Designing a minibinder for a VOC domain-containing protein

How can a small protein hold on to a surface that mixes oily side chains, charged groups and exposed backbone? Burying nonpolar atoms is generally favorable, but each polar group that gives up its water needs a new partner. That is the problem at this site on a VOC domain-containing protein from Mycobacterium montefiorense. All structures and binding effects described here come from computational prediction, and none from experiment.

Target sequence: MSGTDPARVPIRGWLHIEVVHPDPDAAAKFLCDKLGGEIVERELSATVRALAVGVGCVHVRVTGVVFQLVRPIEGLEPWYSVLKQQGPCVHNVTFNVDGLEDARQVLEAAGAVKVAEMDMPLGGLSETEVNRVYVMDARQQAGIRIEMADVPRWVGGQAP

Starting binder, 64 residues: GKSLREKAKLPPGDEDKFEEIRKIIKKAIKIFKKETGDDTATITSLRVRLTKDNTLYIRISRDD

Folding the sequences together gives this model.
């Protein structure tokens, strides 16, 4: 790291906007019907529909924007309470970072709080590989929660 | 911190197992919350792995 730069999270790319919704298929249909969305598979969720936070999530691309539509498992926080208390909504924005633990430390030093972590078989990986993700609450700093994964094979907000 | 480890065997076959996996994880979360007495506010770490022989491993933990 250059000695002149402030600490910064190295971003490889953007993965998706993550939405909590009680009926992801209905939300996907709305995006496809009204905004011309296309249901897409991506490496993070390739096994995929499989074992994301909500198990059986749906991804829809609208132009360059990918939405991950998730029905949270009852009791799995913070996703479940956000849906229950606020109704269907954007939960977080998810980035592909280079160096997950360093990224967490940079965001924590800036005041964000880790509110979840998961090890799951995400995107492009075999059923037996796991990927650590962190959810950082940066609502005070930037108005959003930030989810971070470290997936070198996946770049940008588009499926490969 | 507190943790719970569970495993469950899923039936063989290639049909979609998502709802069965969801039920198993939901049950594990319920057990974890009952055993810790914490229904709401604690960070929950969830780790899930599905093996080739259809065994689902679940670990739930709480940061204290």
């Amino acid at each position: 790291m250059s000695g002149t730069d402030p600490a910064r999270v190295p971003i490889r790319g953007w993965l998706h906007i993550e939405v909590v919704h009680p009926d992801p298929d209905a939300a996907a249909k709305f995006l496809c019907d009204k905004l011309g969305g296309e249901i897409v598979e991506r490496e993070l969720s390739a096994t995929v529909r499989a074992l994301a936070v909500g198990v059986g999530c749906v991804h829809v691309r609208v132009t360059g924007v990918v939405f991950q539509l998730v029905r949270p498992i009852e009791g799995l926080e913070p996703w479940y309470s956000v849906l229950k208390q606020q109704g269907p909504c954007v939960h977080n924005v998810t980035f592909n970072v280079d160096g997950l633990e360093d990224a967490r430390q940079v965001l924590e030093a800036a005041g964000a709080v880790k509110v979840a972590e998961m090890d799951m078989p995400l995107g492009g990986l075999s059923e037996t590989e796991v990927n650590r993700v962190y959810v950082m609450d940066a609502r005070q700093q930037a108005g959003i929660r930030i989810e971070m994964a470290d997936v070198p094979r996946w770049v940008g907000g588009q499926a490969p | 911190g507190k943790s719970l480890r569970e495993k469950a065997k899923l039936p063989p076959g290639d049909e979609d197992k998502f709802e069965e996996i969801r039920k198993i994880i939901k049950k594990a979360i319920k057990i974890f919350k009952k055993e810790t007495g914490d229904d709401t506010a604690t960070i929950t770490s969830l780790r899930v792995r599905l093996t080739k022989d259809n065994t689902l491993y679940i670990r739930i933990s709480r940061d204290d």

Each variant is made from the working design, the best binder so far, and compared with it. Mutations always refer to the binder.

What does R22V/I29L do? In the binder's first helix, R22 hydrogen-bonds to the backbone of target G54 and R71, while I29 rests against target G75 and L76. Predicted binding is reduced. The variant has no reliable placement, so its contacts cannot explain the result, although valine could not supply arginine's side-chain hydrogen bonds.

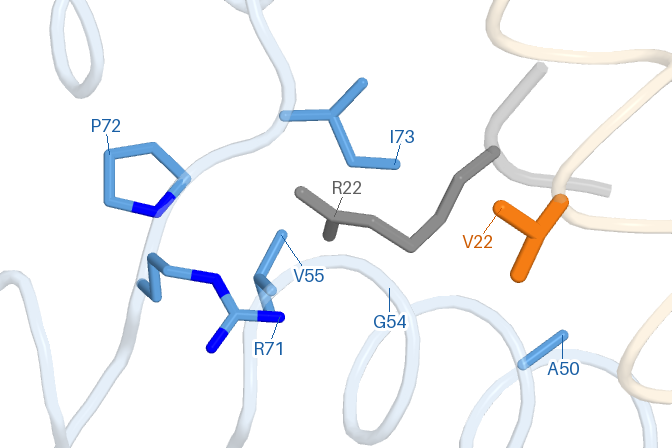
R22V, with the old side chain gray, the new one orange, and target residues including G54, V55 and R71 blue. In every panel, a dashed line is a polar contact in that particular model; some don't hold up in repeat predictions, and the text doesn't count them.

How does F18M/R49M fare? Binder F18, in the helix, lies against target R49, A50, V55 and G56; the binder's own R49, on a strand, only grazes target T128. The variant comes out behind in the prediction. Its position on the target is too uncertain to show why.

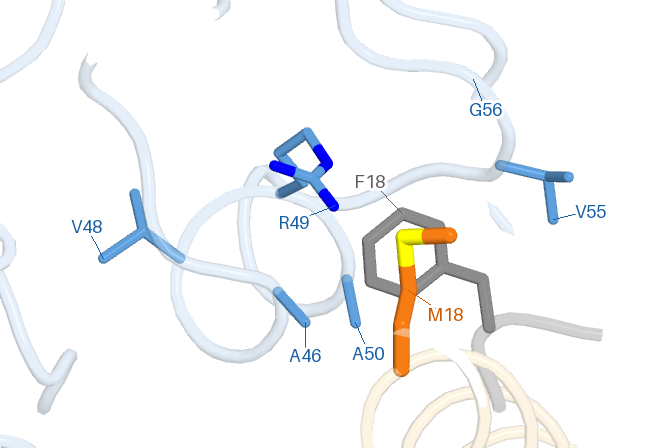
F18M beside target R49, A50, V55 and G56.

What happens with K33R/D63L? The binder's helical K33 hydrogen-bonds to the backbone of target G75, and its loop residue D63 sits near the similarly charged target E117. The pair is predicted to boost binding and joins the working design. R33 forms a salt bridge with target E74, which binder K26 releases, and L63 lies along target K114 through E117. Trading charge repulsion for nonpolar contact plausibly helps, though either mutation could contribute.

• Directions for this task: Calculate the number of lines above that include the word "What", giving that number by itself.

• Response box: 2